### [WHAT THE EXERCISE ASKS]
Everything from the line containing "Asp38Trp beside target Leu15 and Asp19." to the last line of the records must be returned verbatim; nothing else belongs in the output.

### [PROVIDED DATA]
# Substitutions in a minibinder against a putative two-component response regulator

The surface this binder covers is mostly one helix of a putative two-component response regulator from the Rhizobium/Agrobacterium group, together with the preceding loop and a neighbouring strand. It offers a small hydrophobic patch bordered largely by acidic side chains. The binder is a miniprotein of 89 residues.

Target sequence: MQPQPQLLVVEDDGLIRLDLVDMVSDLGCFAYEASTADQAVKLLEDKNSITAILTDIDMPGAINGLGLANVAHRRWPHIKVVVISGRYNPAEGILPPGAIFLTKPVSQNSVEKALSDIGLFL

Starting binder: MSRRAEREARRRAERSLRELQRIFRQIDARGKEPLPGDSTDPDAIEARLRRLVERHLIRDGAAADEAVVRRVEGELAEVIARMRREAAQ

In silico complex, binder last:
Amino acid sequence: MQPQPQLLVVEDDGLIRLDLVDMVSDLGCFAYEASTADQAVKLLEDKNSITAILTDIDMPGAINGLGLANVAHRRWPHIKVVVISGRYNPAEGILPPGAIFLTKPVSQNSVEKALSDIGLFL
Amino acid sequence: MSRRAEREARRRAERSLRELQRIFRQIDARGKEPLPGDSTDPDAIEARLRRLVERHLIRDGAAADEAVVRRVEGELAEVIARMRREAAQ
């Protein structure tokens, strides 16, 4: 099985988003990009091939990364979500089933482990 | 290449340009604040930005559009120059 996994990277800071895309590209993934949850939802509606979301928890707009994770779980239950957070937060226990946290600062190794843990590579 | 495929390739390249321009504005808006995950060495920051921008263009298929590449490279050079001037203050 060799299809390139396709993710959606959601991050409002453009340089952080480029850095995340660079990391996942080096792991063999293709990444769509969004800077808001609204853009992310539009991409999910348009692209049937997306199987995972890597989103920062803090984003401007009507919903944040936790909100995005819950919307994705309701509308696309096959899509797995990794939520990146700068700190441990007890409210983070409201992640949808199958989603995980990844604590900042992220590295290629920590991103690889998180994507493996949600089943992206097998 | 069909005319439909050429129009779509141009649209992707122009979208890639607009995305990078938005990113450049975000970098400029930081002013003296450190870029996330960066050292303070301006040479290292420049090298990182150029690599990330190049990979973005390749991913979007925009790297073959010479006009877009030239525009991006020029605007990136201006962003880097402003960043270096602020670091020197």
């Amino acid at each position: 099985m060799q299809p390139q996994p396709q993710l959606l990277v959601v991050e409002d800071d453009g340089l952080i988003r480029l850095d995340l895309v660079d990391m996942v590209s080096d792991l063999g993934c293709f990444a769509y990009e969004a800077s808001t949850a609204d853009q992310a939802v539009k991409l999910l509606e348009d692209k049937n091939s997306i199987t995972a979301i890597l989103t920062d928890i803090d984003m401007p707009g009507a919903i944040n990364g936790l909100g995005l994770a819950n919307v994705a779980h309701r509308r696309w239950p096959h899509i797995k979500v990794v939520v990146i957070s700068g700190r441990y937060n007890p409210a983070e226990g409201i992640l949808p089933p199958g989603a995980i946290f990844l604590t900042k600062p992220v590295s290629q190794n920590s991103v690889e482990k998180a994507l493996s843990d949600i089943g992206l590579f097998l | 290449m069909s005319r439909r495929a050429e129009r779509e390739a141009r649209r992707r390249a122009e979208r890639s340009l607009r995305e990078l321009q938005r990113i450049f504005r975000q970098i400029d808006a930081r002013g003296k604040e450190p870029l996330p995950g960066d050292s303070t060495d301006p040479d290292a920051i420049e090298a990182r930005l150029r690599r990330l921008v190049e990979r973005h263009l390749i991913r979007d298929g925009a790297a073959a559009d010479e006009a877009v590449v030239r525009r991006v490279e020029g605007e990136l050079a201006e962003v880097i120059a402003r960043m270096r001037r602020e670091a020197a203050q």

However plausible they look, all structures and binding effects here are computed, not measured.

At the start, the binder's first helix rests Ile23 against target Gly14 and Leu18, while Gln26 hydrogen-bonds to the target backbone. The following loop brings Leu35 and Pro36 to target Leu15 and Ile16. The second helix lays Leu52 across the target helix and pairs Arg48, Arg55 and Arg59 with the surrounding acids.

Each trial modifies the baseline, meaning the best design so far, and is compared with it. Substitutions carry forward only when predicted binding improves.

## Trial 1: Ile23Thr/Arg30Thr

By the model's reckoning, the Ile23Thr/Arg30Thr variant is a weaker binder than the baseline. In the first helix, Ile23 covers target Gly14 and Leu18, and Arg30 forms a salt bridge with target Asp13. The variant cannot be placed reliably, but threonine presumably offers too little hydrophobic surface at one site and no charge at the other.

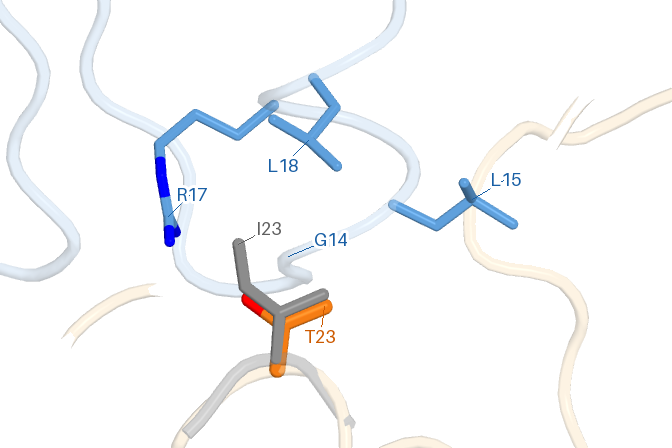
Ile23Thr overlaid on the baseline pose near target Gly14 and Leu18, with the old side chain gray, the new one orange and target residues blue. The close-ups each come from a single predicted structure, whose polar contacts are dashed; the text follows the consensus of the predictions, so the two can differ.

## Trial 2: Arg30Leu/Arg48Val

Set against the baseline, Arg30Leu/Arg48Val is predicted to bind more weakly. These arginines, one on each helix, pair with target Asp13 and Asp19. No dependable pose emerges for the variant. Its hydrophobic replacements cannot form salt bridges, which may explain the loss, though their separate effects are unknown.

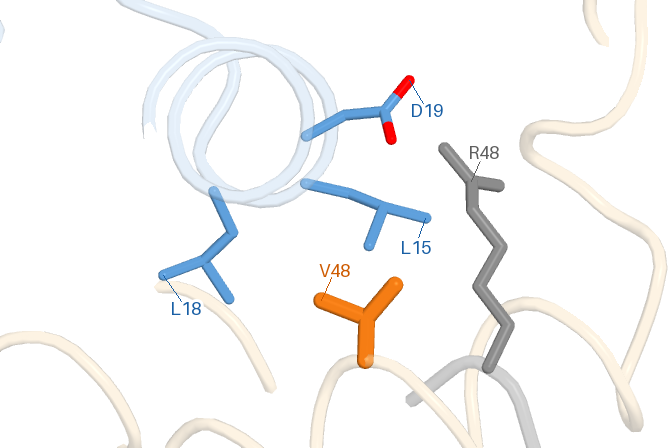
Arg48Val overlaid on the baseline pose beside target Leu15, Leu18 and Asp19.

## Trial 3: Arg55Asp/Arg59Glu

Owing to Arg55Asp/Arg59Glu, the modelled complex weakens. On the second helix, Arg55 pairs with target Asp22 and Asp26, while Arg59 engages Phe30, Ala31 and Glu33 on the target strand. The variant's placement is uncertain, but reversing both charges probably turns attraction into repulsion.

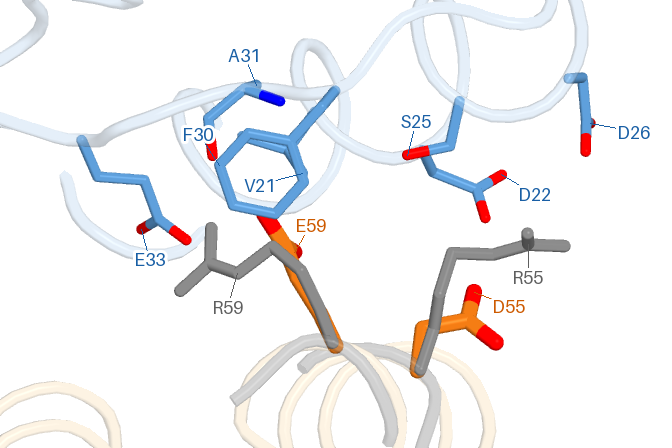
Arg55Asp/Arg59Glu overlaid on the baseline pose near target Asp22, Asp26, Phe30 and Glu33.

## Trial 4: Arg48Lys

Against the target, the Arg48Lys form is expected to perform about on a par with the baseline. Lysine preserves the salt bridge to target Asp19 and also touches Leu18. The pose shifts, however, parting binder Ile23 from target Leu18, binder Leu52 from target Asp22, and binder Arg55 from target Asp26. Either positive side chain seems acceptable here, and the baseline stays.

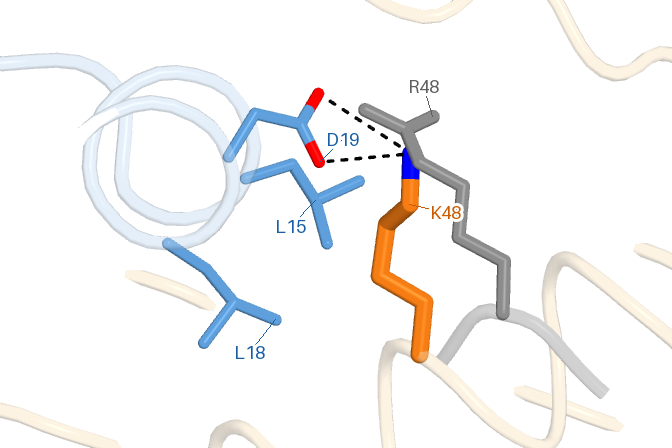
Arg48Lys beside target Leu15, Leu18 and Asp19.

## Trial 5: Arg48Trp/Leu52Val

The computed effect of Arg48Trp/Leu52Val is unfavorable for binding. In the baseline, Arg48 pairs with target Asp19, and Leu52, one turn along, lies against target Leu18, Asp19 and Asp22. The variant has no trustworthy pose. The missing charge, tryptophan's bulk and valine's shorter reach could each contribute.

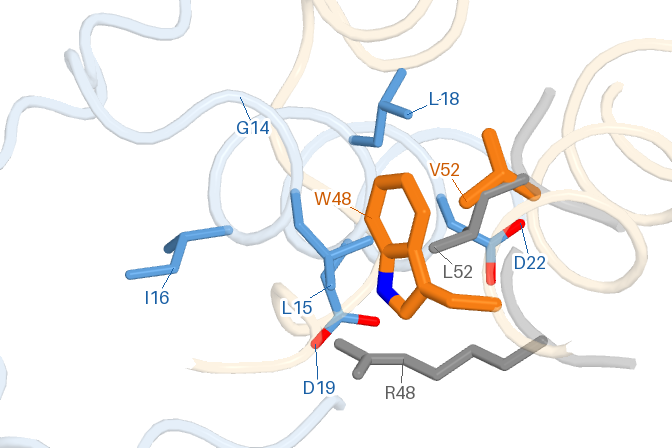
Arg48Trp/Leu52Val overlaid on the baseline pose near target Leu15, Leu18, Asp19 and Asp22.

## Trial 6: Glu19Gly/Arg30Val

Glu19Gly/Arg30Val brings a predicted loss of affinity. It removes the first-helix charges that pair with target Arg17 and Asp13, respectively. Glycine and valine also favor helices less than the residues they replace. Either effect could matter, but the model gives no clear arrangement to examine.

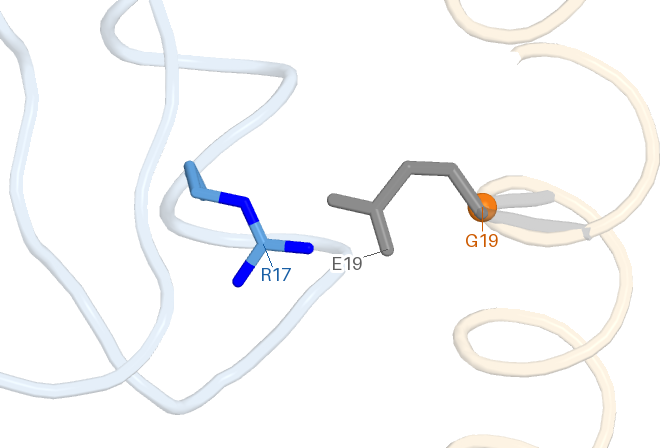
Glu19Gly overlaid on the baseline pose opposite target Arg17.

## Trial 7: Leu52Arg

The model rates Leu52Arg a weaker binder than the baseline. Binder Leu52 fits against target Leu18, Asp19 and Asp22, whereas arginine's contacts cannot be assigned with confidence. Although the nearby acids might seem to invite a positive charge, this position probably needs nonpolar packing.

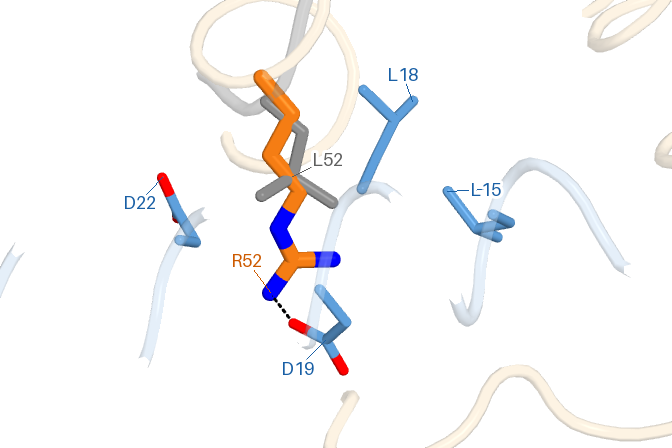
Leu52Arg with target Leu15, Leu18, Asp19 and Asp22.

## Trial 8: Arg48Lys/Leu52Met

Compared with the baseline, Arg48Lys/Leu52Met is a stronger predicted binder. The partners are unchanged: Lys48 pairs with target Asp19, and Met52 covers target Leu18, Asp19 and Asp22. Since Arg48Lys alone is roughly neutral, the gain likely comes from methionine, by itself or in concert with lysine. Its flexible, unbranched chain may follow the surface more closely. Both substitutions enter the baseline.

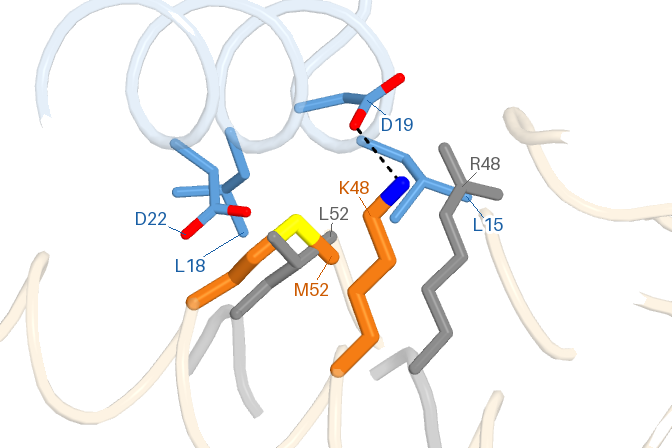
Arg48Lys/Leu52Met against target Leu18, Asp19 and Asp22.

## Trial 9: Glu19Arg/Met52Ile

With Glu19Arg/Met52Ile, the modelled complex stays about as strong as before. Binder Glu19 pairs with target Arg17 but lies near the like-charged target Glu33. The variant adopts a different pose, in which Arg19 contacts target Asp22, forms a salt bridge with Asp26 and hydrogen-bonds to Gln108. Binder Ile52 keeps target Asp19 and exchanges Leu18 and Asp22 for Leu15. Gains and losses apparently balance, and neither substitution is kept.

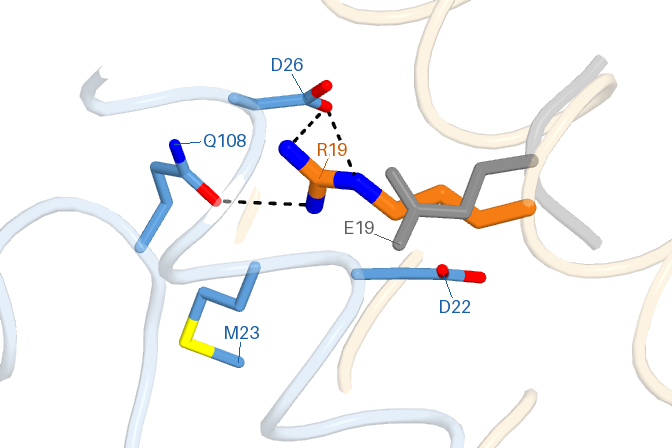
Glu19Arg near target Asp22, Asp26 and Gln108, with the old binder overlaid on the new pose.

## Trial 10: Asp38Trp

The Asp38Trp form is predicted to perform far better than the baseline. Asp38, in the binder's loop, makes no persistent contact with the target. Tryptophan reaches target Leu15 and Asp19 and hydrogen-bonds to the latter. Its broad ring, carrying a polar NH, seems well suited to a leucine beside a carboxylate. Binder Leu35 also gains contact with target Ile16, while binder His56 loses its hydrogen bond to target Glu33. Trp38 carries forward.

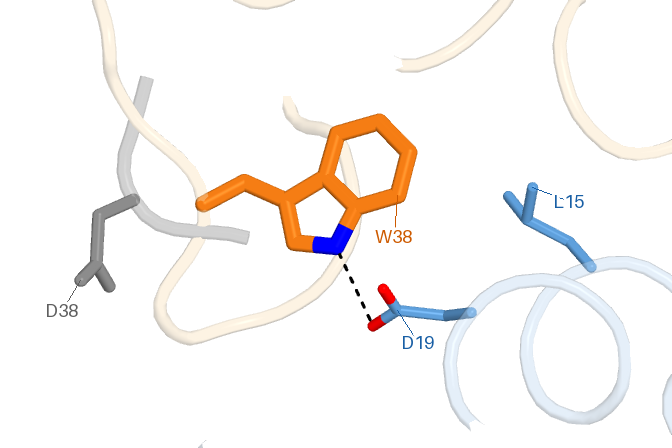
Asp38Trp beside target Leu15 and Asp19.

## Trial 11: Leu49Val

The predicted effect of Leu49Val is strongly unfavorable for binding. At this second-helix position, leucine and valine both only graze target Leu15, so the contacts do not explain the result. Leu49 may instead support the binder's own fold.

### [PROBLEM SOLUTION]
Asp38Trp beside target Leu15 and Asp19.

## Trial 11: Leu49Val

The predicted effect of Leu49Val is strongly unfavorable for binding. At this second-helix position, leucine and valine both only graze target Leu15, so the contacts do not explain the result. Leu49 may instead support the binder's own fold.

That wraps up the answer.